COVID-19 caused Jennifer Shemtob’s tutoring business to boom, and a number of her clients are seeking help supporting kindergartners not enrolled in district programs. Shemtob runs Teacher Time to Go, which provides tutoring, enrichment, and homework help services either in clients' homes or remotely.
As a former Lower Merion and Philadelphia charter teacher, Shemtob knows how hard teachers in traditional schools are working to make virtual and hybrid learning as smooth as possible.
“Families overall are confident with the teachers they have, but the model is so hard, especially for kids at that age, who need manipulatives, who need small-group learning," said Shemtob. “Nothing’s ever going to beat the in-person, face-to-face interaction.”

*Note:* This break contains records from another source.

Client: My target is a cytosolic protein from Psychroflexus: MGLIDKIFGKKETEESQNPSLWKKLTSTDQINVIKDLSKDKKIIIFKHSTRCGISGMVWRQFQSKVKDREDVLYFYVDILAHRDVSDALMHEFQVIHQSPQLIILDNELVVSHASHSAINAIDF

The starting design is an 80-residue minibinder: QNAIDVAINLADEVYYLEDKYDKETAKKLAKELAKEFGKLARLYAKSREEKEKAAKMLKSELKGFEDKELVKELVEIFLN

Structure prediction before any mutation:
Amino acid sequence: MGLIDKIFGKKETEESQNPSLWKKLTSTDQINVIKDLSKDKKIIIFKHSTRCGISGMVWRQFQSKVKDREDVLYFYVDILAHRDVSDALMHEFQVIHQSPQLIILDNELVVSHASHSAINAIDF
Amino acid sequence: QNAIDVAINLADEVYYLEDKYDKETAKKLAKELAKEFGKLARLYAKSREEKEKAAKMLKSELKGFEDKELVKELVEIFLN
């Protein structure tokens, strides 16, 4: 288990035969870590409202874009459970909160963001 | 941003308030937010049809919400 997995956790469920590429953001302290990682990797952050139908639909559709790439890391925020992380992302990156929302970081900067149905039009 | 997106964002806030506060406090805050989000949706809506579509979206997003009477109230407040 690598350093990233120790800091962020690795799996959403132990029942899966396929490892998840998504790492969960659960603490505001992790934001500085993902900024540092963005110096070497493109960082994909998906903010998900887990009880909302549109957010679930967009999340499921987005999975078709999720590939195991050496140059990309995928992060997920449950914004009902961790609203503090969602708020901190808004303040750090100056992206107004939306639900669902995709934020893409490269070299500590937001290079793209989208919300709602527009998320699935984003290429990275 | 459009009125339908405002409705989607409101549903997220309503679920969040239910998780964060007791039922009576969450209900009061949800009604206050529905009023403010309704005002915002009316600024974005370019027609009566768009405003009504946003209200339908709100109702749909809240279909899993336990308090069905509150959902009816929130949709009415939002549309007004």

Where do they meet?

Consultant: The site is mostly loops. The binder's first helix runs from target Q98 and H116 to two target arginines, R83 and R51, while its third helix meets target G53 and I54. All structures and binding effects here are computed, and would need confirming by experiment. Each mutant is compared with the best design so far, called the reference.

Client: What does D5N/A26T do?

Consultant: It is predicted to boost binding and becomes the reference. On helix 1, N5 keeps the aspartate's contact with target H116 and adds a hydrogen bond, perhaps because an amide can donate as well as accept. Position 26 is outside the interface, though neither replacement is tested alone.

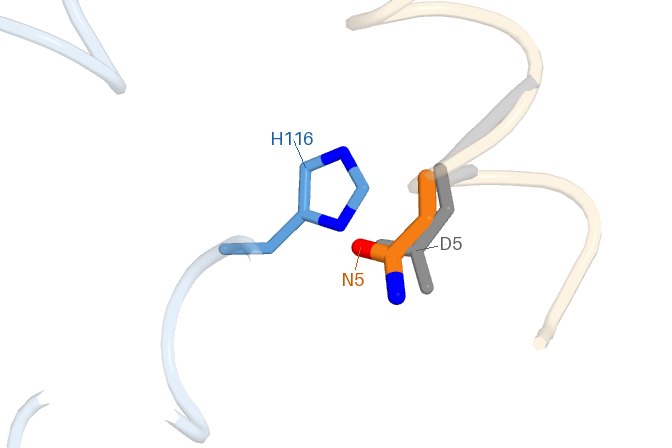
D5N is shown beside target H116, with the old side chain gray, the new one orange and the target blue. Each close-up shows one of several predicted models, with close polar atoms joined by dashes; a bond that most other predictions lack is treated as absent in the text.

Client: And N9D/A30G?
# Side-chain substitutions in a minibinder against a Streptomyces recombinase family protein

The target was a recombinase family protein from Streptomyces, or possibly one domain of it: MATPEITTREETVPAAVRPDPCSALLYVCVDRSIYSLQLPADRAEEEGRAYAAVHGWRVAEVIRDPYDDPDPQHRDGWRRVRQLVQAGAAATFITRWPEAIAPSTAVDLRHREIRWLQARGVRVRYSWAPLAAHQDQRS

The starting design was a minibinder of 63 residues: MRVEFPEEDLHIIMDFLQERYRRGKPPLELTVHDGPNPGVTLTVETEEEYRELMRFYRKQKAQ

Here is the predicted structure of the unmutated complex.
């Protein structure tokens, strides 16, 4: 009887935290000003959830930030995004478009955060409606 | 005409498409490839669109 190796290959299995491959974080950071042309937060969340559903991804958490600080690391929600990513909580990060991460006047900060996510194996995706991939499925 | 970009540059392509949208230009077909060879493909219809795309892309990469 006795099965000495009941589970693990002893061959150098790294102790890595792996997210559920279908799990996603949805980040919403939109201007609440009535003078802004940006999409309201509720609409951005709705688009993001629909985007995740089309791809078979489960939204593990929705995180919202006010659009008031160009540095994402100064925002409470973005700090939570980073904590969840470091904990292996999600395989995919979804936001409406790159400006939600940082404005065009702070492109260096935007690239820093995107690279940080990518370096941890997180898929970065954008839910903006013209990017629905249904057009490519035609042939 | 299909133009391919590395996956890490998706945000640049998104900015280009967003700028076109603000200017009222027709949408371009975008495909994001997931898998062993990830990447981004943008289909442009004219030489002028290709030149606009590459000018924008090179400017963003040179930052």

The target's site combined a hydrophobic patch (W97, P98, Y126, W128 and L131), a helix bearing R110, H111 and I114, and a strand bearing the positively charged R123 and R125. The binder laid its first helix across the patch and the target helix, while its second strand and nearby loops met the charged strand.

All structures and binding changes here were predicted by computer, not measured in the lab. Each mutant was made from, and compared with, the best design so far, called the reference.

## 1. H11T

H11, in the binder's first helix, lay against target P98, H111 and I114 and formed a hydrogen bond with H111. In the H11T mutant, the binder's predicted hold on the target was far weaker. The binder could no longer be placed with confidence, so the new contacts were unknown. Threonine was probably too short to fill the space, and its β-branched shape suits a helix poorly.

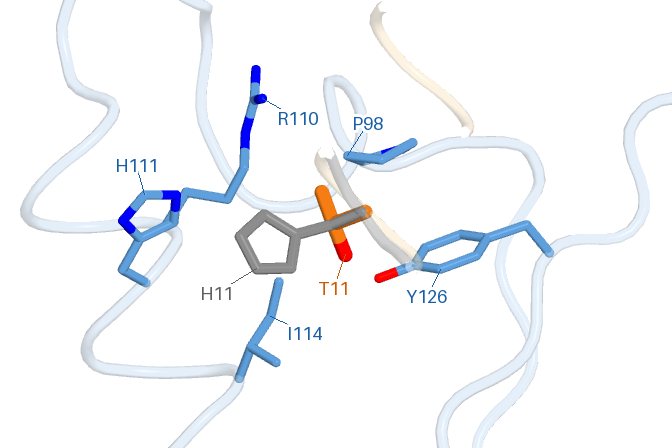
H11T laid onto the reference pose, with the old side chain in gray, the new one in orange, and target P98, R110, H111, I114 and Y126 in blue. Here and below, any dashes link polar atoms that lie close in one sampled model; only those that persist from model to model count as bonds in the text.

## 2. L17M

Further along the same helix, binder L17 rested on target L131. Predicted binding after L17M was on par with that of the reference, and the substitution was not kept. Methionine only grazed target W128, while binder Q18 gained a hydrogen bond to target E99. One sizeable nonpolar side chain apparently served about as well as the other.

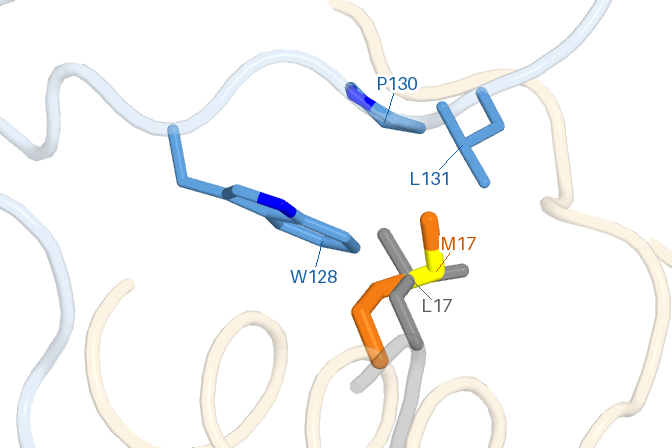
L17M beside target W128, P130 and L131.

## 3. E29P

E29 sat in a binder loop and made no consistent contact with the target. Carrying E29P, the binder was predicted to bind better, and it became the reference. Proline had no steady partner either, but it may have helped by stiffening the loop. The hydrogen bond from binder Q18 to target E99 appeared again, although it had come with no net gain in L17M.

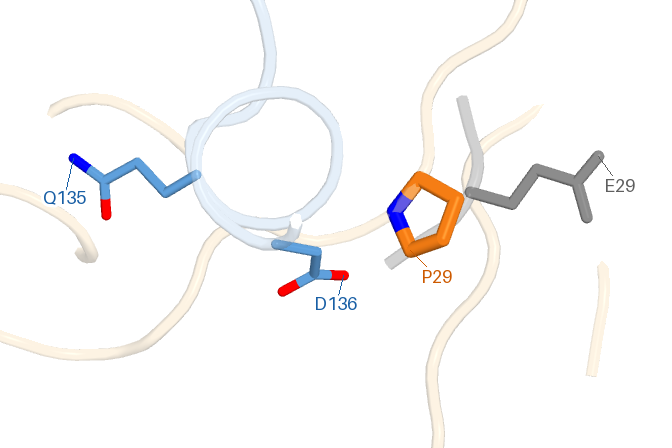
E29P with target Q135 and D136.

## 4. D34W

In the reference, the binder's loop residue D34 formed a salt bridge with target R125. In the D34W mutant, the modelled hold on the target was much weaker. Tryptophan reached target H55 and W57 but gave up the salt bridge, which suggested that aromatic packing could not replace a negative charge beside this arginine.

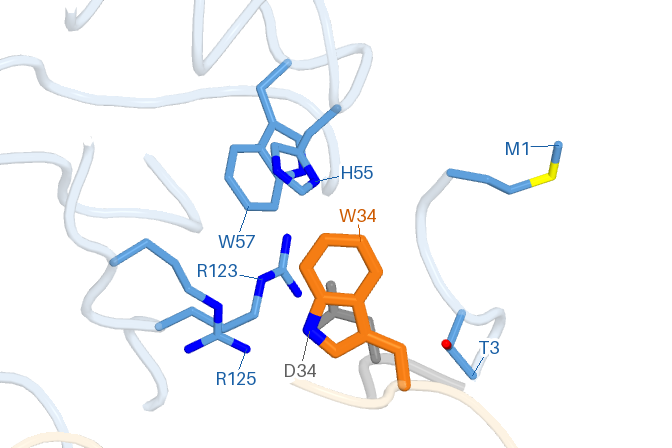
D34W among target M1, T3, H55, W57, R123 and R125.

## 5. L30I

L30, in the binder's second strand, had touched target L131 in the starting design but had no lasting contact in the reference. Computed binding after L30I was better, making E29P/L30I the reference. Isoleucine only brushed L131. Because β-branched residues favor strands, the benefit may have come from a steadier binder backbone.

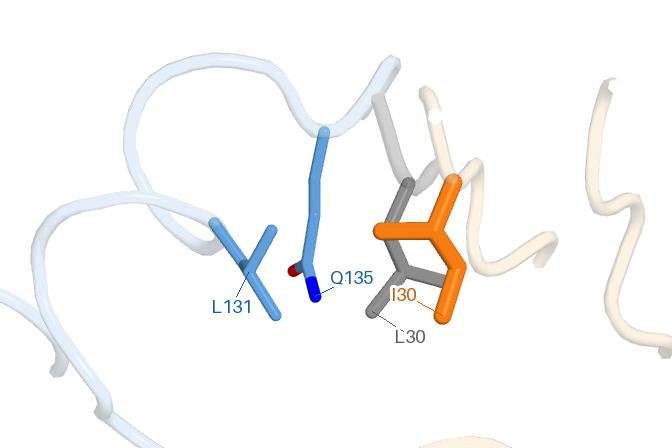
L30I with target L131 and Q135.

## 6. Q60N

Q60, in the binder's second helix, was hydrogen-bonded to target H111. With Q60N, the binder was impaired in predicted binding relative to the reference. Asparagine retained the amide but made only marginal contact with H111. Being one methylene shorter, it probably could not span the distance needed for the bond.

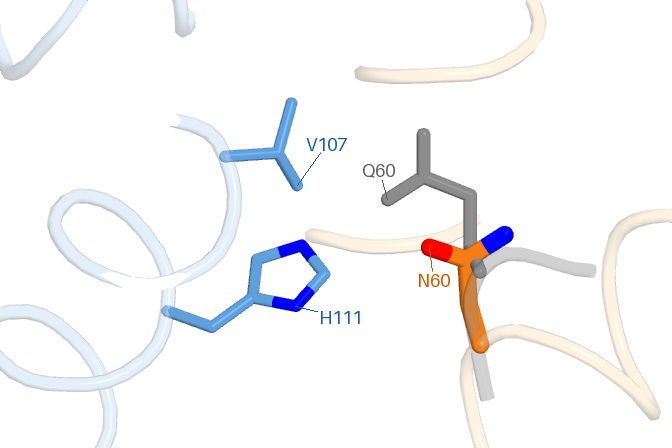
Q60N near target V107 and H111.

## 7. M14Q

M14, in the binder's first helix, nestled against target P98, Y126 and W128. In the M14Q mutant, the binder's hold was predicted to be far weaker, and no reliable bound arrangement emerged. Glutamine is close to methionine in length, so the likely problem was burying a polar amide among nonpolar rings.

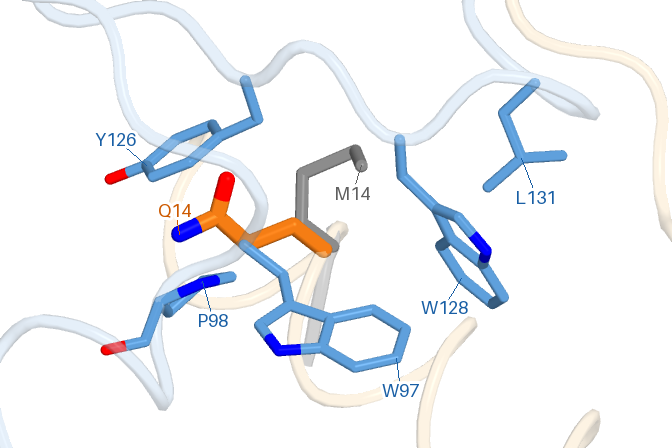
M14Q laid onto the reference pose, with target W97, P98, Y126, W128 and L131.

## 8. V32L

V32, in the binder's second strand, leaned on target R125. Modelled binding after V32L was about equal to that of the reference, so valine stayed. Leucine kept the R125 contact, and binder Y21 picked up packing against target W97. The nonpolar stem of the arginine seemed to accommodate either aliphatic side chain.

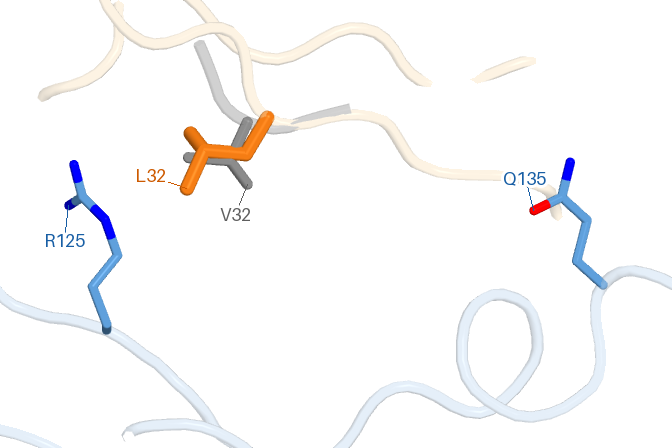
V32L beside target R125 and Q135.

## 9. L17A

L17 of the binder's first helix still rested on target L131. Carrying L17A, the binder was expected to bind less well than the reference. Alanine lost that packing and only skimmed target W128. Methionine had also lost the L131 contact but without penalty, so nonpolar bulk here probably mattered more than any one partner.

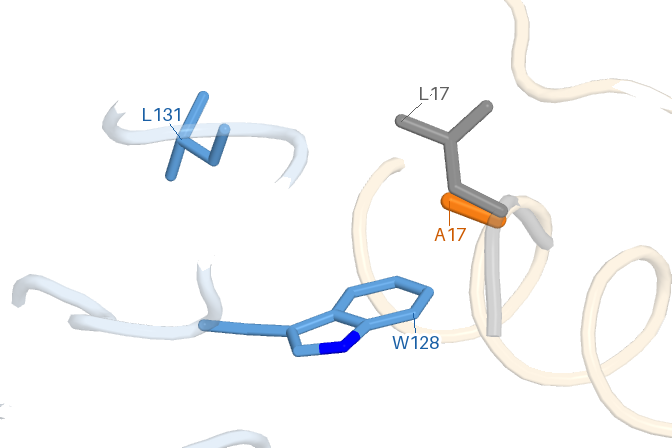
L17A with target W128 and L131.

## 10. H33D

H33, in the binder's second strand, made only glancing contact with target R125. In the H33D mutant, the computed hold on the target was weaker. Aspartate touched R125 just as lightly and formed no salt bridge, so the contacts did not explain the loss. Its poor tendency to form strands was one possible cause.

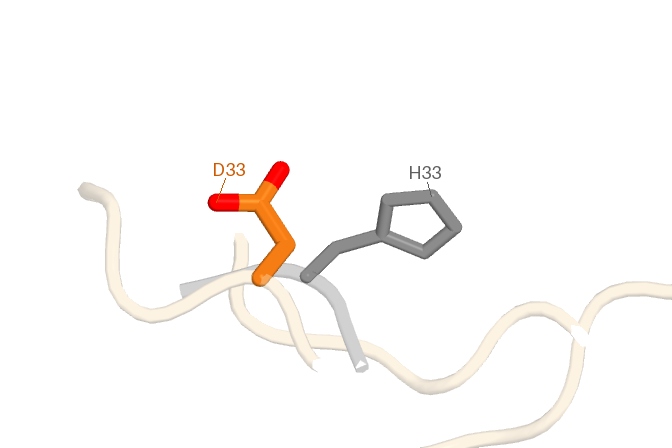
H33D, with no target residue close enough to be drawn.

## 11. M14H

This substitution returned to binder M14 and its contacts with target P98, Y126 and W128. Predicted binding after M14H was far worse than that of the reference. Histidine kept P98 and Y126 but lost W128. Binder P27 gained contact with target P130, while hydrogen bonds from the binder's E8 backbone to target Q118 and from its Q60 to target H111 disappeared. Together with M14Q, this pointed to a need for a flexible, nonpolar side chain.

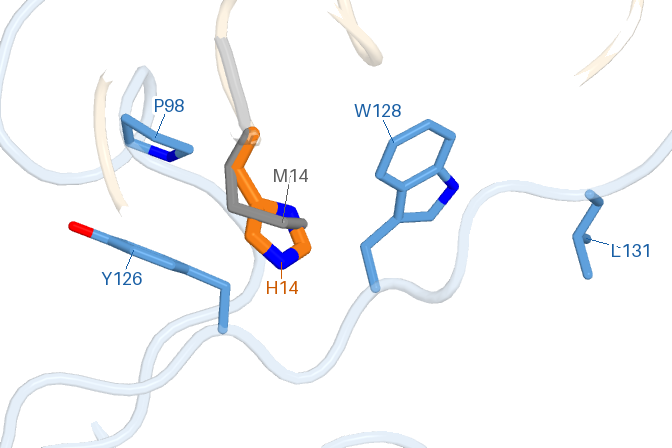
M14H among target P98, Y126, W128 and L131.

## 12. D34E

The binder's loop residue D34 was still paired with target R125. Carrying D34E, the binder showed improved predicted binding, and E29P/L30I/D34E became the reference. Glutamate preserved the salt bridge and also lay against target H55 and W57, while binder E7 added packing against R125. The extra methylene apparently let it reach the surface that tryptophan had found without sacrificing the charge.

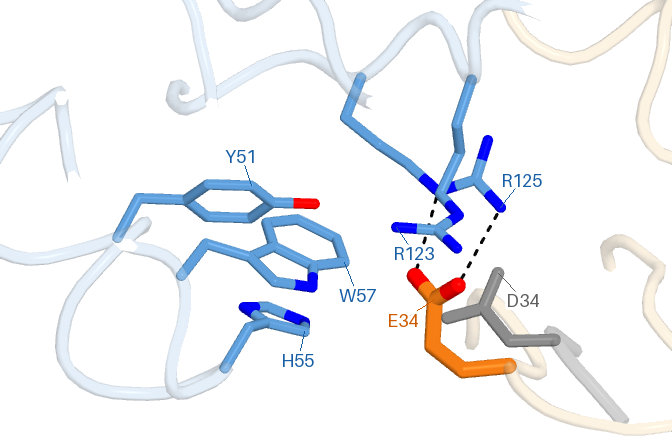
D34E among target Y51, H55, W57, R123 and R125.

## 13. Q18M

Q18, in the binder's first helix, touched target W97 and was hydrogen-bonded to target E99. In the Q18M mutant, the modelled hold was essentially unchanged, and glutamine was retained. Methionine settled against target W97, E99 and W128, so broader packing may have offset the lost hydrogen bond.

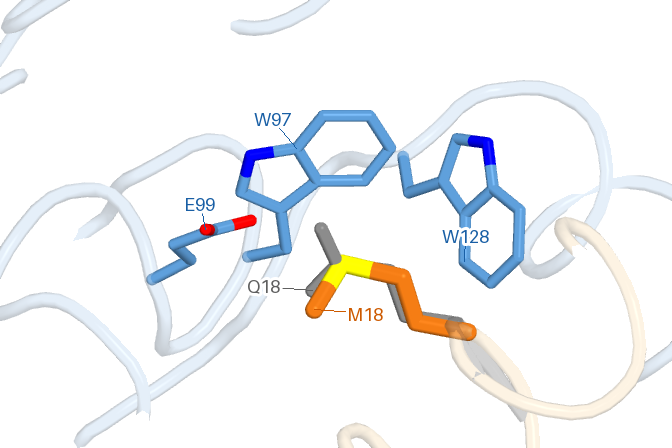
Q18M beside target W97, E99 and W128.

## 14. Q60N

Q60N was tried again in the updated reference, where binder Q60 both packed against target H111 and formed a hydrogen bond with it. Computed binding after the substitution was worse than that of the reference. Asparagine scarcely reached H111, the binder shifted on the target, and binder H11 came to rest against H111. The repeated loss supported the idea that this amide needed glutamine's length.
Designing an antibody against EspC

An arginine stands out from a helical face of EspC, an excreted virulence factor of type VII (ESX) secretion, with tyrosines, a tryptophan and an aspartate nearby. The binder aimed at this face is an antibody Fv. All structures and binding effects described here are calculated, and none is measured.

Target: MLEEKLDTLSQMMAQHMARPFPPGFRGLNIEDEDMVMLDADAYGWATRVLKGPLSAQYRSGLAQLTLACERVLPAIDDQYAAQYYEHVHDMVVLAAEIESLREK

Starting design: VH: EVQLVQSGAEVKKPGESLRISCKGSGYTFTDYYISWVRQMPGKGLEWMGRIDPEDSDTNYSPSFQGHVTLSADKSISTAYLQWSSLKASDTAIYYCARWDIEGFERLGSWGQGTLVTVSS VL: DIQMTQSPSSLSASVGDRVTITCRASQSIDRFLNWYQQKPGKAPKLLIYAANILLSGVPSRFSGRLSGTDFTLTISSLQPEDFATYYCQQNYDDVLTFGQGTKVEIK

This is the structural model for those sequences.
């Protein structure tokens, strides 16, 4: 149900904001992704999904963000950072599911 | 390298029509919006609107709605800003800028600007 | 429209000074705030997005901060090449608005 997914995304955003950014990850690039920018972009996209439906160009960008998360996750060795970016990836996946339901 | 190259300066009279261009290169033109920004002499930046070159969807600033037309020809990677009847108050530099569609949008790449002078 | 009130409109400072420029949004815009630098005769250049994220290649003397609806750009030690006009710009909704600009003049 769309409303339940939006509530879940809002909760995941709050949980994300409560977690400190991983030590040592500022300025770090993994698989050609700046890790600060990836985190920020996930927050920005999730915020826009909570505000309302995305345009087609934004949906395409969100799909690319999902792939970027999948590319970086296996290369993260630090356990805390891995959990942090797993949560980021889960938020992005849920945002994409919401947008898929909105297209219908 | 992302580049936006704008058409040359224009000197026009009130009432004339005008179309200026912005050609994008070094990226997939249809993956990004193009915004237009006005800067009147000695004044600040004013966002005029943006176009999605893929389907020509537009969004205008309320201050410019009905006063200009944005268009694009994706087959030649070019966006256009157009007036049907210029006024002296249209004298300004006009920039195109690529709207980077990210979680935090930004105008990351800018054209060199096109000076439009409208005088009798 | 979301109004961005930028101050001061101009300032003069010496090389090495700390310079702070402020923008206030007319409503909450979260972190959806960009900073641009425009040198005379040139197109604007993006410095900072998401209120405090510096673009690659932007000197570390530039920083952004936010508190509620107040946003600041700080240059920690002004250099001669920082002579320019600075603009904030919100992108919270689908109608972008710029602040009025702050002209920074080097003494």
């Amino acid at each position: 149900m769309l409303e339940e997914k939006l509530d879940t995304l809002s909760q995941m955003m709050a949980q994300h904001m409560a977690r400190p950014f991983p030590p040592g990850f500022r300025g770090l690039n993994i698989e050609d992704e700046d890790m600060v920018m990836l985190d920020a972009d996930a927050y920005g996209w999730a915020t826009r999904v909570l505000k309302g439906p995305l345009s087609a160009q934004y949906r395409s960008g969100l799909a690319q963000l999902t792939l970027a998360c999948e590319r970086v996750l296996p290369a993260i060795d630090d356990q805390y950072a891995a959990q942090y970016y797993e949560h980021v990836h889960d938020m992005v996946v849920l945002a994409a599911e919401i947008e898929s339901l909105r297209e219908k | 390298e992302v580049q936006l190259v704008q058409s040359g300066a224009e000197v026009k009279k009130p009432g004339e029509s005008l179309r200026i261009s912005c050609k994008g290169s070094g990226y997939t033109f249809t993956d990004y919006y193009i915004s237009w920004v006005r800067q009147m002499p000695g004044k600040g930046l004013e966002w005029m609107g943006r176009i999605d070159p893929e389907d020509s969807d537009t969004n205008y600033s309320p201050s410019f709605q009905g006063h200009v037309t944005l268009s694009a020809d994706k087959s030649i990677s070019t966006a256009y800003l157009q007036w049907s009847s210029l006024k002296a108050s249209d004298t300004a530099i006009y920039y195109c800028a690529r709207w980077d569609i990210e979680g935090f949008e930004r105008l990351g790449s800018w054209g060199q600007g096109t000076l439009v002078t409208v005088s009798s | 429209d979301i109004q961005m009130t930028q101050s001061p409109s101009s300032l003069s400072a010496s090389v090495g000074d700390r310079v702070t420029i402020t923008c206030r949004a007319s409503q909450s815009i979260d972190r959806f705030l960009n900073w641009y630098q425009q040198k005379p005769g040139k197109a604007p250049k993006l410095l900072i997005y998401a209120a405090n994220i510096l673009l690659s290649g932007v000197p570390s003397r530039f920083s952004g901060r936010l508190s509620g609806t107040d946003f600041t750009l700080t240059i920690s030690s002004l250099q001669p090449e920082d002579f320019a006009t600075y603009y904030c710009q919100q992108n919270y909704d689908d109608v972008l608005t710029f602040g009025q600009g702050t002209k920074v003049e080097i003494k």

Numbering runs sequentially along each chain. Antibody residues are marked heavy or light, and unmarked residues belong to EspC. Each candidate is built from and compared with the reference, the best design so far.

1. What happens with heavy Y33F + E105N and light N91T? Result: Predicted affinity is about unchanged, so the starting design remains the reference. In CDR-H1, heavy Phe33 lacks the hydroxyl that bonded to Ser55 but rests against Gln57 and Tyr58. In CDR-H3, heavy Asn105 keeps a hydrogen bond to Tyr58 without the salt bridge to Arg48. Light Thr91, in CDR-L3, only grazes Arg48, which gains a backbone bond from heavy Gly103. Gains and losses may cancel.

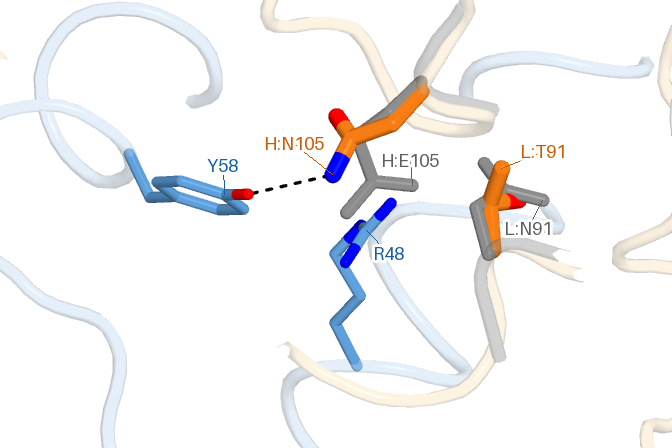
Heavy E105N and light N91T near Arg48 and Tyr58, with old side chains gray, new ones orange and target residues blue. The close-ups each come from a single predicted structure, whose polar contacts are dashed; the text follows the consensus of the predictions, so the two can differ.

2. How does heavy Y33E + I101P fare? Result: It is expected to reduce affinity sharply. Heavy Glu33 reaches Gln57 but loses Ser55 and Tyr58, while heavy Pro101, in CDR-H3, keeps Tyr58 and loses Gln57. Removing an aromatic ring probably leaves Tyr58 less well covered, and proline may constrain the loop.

One Philadelphia elementary school that usually has 60 kids filling three kindergarten classes has 19 this year, and only because school staff reached out to encourage families to register their 5-year-olds. For those working from home or juggling multiple caregiving responsibilities, supporting a kindergartner through a full day of instruction can be too much to ask, said the principal. “Let’s be real — the parents of a kindergarten student have to do most of the legwork,” said the principal, who asked not to be named in order to speak bluntly.
Kate LaMonaca knows the virtual model can be tough on her students but tries to provide as normal an experience as possible, with lessons on communications and fine motor skills, phonics, and math. LaMonaca, a veteran teacher at Indian Mills Elementary in Shamong, Burlington County, is teaching kindergarten for the first time in her career. She has a fully virtual class; her school has three other classes that meet both in person and virtually.
LaMonaca has two classes of eight students that meet for 2½ hours each, one in the morning and one in the afternoon. Because her school uses a livestream teaching model, LaMonaca can’t limit their screen time, but she makes sure her students have periodic “movement and brain breaks” where they can turn off their cameras, walk around, or grab a snack.
“I’m trying to make it as authentic as possible, but it’s still through a screen,” said LaMonaca. “It’s a new adventure for everybody.”